Protagonista, alla sua centesima Aida, era una Maria José Siri in buona forma, capace di sfoggiare tutta la sua classe e il suo valore, in un ruolo che conosce alla perfezione in ogni dettaglio della struttura musicale. Sempre misurata ed elegante sulla scena, interpreta una giovane etiope pienamente in linea con le nostre positive attese.

Dario di Vietri non ci ha sinceramente entusiasmato come Radamés, il materiale è notevole ed esibito con vigore, quando sia richiesta la potenza, ma la posizione del suono è troppo indietro, il cantabile risulta sovente affannato e l'interpretazione ne risente spesso.

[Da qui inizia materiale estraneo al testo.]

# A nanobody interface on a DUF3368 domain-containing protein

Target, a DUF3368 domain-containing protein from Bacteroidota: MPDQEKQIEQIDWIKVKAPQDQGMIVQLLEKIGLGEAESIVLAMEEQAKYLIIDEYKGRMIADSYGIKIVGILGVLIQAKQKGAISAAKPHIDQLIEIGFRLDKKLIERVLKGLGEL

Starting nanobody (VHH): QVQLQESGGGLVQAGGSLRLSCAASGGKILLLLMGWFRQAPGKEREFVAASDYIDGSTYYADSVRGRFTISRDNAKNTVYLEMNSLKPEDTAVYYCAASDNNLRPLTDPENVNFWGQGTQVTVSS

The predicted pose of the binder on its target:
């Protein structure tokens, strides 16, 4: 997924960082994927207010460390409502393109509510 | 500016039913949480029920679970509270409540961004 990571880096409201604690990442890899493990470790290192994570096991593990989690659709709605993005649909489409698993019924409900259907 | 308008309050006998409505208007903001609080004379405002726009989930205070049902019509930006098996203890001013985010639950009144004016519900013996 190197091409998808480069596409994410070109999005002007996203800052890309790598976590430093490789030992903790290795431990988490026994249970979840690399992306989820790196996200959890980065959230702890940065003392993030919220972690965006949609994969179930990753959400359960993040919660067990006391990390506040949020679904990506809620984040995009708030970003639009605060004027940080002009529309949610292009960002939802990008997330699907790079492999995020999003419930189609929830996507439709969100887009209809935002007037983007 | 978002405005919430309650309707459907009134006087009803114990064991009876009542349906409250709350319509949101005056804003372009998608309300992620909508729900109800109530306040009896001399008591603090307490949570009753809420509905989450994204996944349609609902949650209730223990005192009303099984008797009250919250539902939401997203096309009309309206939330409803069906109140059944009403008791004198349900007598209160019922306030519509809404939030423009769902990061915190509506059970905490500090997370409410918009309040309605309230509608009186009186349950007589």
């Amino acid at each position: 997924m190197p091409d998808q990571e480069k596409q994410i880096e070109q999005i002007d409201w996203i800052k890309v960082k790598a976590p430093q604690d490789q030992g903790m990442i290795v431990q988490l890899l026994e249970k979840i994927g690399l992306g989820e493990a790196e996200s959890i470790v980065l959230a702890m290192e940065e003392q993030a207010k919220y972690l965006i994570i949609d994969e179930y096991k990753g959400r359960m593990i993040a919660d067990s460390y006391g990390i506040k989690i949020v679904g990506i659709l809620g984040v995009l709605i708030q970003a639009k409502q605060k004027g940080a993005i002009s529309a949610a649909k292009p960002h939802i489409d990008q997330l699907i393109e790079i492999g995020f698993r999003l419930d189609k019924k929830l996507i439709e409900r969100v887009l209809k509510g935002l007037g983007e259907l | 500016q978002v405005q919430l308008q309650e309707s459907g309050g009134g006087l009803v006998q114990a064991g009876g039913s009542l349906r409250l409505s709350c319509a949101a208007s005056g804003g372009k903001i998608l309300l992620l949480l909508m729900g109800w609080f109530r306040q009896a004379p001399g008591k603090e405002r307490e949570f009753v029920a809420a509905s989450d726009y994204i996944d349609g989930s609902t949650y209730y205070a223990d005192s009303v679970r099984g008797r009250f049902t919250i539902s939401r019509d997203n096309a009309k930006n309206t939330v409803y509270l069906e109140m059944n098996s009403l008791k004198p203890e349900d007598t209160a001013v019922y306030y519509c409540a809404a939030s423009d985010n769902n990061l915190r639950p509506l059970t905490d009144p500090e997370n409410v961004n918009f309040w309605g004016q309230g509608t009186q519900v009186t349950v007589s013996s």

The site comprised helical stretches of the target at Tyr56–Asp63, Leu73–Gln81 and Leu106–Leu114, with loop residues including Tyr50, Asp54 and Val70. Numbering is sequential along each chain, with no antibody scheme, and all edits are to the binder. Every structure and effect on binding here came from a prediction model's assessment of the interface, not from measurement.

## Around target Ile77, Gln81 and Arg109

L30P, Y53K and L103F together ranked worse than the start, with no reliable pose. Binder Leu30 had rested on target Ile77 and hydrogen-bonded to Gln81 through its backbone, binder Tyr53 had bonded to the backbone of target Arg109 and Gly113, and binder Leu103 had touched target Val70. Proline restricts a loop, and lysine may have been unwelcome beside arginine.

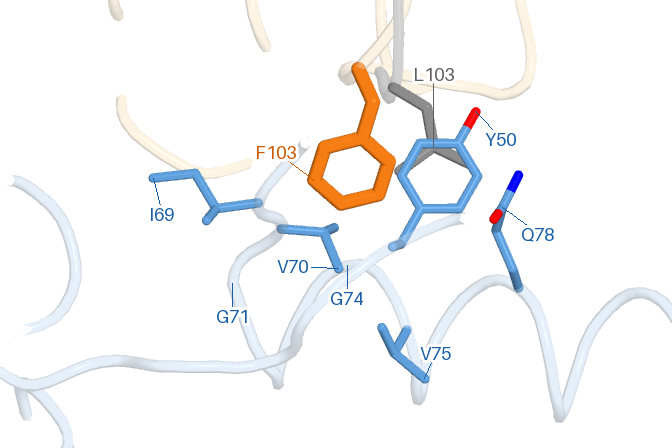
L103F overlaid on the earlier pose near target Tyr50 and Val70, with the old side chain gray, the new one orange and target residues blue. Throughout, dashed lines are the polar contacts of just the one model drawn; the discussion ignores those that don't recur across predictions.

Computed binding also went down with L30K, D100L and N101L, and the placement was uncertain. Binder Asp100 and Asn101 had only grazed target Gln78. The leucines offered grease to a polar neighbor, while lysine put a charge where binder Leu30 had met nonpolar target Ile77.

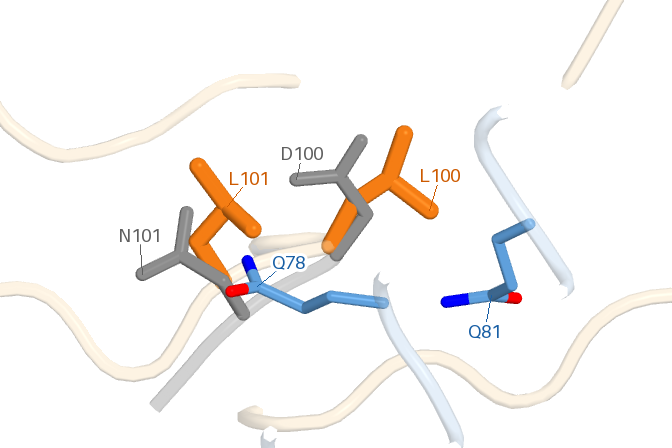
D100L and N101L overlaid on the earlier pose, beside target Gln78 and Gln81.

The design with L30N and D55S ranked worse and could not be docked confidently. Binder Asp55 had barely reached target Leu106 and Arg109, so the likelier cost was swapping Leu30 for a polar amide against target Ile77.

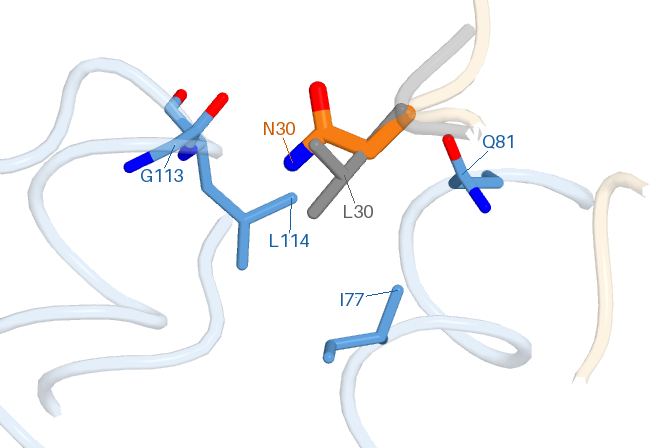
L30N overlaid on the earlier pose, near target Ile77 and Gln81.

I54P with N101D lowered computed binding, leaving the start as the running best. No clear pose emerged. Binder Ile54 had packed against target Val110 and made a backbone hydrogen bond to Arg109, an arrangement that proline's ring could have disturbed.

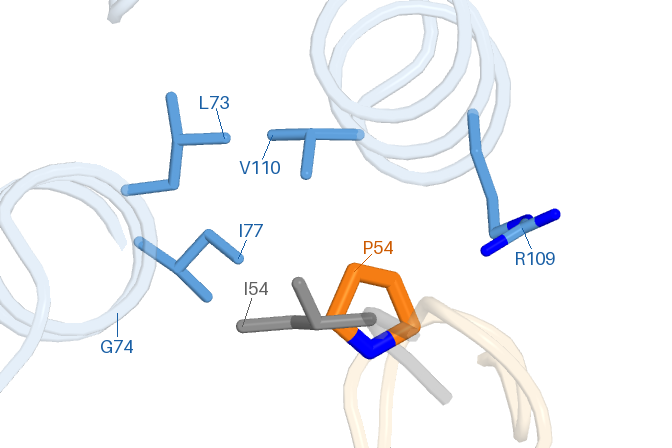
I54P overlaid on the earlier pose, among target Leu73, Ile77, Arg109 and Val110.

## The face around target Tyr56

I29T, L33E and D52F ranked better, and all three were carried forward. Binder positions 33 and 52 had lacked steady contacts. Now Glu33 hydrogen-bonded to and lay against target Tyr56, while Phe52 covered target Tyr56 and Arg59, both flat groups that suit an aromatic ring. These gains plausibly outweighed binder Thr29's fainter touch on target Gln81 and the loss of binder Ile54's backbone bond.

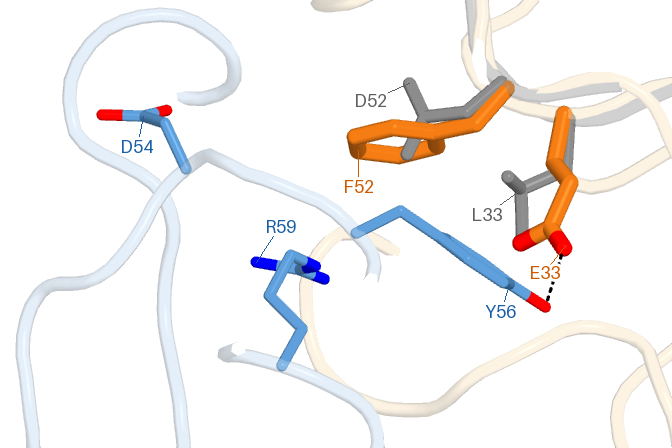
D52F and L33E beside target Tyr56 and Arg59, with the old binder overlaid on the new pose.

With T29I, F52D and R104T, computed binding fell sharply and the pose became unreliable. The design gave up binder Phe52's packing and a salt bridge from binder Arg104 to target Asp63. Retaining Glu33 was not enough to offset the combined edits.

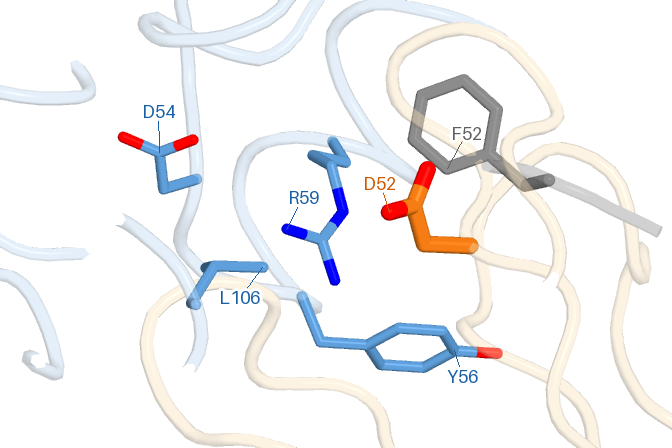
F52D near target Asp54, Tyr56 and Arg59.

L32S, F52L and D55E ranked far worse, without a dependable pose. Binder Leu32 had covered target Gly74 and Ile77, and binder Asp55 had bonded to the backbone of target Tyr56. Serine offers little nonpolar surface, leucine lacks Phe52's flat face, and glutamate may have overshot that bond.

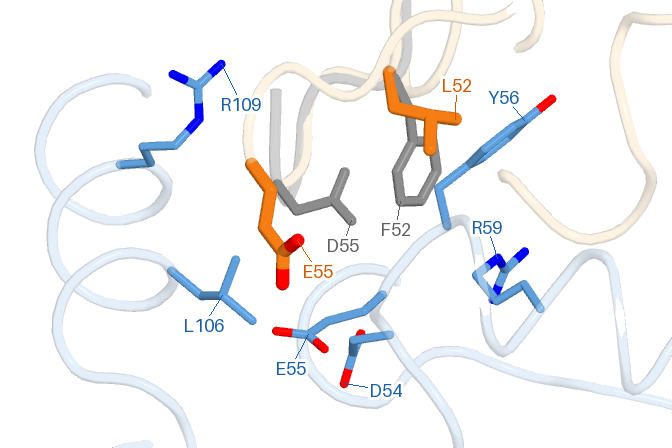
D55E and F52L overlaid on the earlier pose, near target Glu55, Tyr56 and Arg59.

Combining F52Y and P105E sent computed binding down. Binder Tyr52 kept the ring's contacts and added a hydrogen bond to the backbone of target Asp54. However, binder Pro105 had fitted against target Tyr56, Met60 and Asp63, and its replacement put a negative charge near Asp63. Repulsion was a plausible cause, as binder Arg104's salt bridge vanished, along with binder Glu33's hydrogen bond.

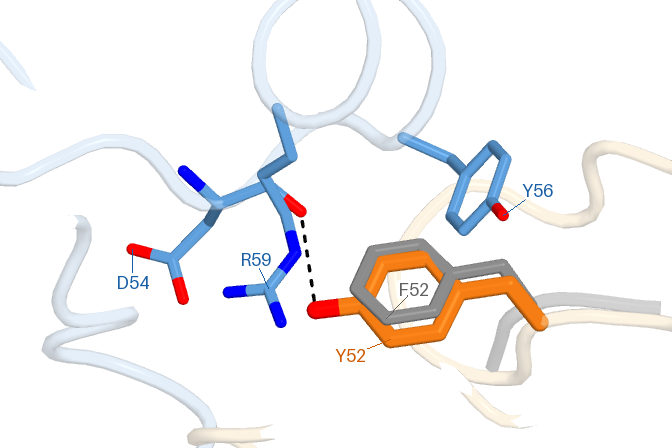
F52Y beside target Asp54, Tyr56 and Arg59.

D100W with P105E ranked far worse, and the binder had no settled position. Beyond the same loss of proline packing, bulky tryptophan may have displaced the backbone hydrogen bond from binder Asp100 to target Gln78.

Molto bene l'Amneris di Ekaterina Gubanova, che pone in luce una vocalità pastosa, ben messa e proiettata. Il mezzosoprano è meno spavaldo di Anita Rachvelishvili (che ascoltammo alla prima), ma la linea di canto è morbida e passionale. Bravissima attrice, specialmente nel corso del IV atto, durante il duetto con Radamés “Già i sacerdoti adunansi” e nel corso di una splendida scena del giudizio.

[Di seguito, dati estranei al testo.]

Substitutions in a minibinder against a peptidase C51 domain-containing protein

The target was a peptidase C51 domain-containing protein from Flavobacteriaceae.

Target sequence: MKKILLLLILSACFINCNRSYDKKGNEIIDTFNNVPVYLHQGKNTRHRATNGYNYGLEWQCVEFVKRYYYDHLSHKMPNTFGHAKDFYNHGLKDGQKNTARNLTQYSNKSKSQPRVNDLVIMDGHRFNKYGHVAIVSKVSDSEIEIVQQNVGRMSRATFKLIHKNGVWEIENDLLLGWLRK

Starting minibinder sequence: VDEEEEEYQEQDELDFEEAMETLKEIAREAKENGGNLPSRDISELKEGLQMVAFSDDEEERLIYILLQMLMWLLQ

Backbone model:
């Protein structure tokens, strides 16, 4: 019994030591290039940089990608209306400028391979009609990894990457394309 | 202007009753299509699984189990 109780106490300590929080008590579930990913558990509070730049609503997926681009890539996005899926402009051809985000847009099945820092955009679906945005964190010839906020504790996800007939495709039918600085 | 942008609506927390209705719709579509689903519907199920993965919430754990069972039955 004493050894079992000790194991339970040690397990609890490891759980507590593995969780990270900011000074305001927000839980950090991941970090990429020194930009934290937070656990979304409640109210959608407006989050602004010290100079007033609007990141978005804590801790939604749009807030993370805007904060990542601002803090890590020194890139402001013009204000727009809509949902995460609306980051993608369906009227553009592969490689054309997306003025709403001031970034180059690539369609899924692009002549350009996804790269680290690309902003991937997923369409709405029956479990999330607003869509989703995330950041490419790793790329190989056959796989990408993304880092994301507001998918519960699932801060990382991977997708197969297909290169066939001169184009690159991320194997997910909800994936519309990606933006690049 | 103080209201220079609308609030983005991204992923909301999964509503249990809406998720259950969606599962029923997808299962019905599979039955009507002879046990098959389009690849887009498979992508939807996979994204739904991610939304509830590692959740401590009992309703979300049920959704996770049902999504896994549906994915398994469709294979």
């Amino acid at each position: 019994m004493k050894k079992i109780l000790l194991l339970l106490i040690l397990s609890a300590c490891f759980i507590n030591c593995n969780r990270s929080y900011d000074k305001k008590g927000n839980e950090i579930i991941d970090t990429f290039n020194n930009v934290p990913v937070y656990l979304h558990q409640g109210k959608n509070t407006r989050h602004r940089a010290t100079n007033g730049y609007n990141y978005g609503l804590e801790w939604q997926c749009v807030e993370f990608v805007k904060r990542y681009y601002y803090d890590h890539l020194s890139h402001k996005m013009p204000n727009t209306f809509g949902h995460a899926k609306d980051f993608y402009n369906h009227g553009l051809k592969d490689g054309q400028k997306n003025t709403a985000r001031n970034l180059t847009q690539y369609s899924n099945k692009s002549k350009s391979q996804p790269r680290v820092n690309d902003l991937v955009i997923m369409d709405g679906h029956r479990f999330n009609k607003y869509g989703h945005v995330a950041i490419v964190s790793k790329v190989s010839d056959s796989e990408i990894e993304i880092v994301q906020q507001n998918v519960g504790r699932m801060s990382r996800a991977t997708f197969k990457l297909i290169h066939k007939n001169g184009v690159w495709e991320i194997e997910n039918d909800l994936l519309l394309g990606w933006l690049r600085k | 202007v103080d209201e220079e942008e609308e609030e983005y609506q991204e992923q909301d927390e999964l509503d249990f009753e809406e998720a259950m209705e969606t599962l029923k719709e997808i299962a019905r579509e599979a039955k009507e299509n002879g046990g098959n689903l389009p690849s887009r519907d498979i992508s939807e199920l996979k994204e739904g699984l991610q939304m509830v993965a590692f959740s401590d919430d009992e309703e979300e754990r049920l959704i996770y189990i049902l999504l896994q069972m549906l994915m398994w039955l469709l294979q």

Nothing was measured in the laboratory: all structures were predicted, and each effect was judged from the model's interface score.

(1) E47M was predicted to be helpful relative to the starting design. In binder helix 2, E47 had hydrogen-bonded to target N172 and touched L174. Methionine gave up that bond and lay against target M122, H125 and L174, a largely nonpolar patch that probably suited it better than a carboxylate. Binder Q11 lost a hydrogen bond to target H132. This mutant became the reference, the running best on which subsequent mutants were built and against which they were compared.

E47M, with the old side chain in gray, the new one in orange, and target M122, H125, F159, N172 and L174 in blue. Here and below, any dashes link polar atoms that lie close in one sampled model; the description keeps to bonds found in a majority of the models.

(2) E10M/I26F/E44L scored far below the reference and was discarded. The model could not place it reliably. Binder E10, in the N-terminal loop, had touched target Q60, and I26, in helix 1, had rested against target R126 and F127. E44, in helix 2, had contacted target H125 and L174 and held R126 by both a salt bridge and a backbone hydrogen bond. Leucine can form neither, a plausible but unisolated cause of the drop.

Complessivamente bene anche Insung Sim (Il Re), Dmitry Beloselsky (Ramfis), Antonello Ceron (Un messaggero) e la sacerdotessa di Stella Zhang.

Non all'altezza delle aspettative il coro, diretto da Salvo Sgrò, poco partecipe e penalizzato dalla posizione sul palco.

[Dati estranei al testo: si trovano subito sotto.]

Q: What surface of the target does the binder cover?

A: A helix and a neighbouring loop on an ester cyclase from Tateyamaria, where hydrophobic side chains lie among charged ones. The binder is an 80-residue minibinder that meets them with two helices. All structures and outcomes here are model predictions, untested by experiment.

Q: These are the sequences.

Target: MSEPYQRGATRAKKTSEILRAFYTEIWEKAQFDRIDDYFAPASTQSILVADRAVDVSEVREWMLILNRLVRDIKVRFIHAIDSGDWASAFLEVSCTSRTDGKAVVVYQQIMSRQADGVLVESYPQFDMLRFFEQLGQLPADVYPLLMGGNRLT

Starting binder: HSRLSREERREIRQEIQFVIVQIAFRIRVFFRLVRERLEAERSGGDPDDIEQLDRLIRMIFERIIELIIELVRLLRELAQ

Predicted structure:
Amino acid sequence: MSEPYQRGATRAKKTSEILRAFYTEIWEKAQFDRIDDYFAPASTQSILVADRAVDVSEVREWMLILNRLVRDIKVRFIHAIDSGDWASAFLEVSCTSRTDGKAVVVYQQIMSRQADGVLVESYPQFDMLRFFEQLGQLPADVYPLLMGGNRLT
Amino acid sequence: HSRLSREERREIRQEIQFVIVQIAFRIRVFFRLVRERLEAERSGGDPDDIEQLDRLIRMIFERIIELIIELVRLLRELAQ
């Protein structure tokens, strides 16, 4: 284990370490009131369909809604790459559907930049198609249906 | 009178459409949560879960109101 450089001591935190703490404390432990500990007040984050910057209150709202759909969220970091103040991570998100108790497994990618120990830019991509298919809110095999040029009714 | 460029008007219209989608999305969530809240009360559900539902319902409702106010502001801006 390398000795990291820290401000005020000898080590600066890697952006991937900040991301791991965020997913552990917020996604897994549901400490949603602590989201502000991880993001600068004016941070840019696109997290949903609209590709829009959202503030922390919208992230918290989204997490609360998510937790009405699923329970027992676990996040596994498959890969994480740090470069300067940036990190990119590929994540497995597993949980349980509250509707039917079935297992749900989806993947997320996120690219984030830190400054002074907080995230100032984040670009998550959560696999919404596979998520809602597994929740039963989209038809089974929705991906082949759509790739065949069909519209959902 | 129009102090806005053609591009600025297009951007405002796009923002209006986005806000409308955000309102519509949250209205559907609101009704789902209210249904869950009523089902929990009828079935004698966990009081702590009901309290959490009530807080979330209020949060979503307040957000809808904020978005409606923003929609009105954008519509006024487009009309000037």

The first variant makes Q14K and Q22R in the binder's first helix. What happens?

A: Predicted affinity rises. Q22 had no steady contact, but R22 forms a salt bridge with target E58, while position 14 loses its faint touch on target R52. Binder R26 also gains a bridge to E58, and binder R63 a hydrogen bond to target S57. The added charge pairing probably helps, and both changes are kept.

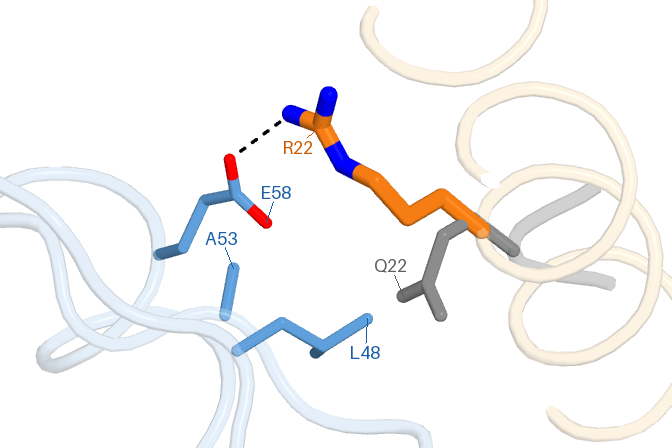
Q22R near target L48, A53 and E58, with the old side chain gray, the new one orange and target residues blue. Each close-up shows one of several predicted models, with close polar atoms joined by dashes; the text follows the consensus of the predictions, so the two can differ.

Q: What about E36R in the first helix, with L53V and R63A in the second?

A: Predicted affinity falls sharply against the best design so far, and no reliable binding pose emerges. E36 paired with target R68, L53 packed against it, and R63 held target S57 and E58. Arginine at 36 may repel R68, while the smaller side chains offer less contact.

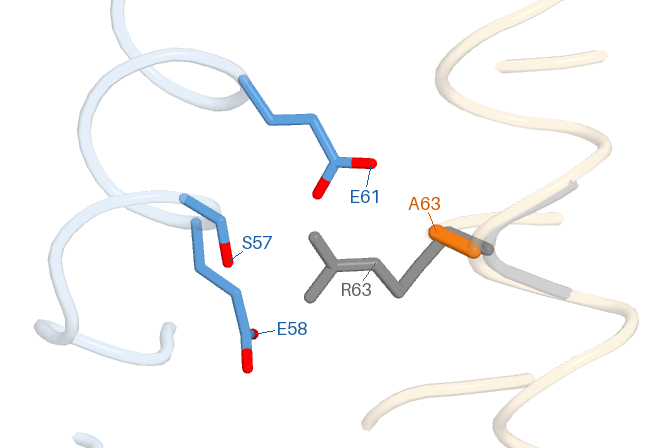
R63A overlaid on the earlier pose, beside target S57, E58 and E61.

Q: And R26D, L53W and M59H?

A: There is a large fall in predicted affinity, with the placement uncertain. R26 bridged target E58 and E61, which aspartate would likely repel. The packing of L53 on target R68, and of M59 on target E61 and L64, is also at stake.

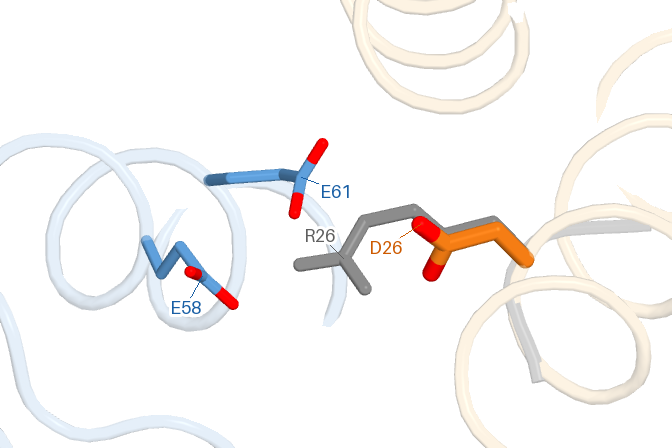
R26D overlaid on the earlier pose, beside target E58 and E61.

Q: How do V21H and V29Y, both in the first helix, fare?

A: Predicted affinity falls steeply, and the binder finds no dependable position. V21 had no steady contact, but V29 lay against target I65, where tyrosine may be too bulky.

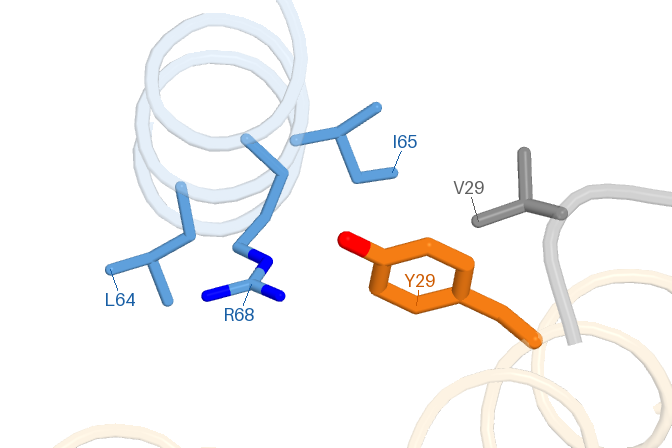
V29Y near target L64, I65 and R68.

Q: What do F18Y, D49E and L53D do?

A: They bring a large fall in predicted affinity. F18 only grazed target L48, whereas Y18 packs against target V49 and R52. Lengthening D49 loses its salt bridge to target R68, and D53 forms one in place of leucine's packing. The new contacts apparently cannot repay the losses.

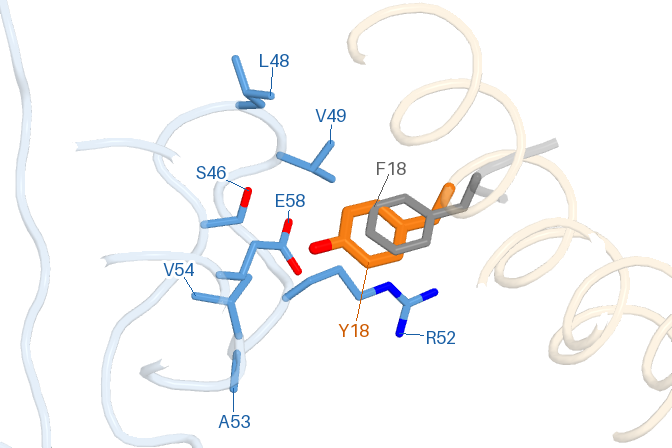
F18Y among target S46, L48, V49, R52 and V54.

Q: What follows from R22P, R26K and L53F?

Come anticipato, lasciamo per ultimi i te migliori artisti della serata: per primo citiamo colui che sicuramente si è dimostrato vertice assoluto del cast vocale e non per demeriti di altri. Ambrogio Maestri è un sontuoso Amonasro, la voce ha una posizione perfetta e risulta il suono meglio proiettato nel grande spazio areniano. Il personaggio è reso al meglio, autoritario e fiero, come dovrebbe esser sempre il re etiope, nel grande contrasto di popoli con l'Egitto dei faraoni. Nel compendio del suo perfetto fraseggio, ricordiamo l'interpretazione del duetto con la figlia,dove in poche parole - come vorrebbe il libretto di Antonio Ghislanzoni - riesce a trasmettere il sunto del dramma della guerra e del desiderio di rivalsa, seguito alla sconfitta: “Pur rammenti che a noi l'Egizio immite, | le case, i tempii e l'are profanò…| Trasse in ceppi le vergini rapite…| Madri… vecchi e fanciulli ei trucidò”. Questo è stato forse uno dei momenti più alti della prova di Maestri, nel complesso un Amonasro straordinario.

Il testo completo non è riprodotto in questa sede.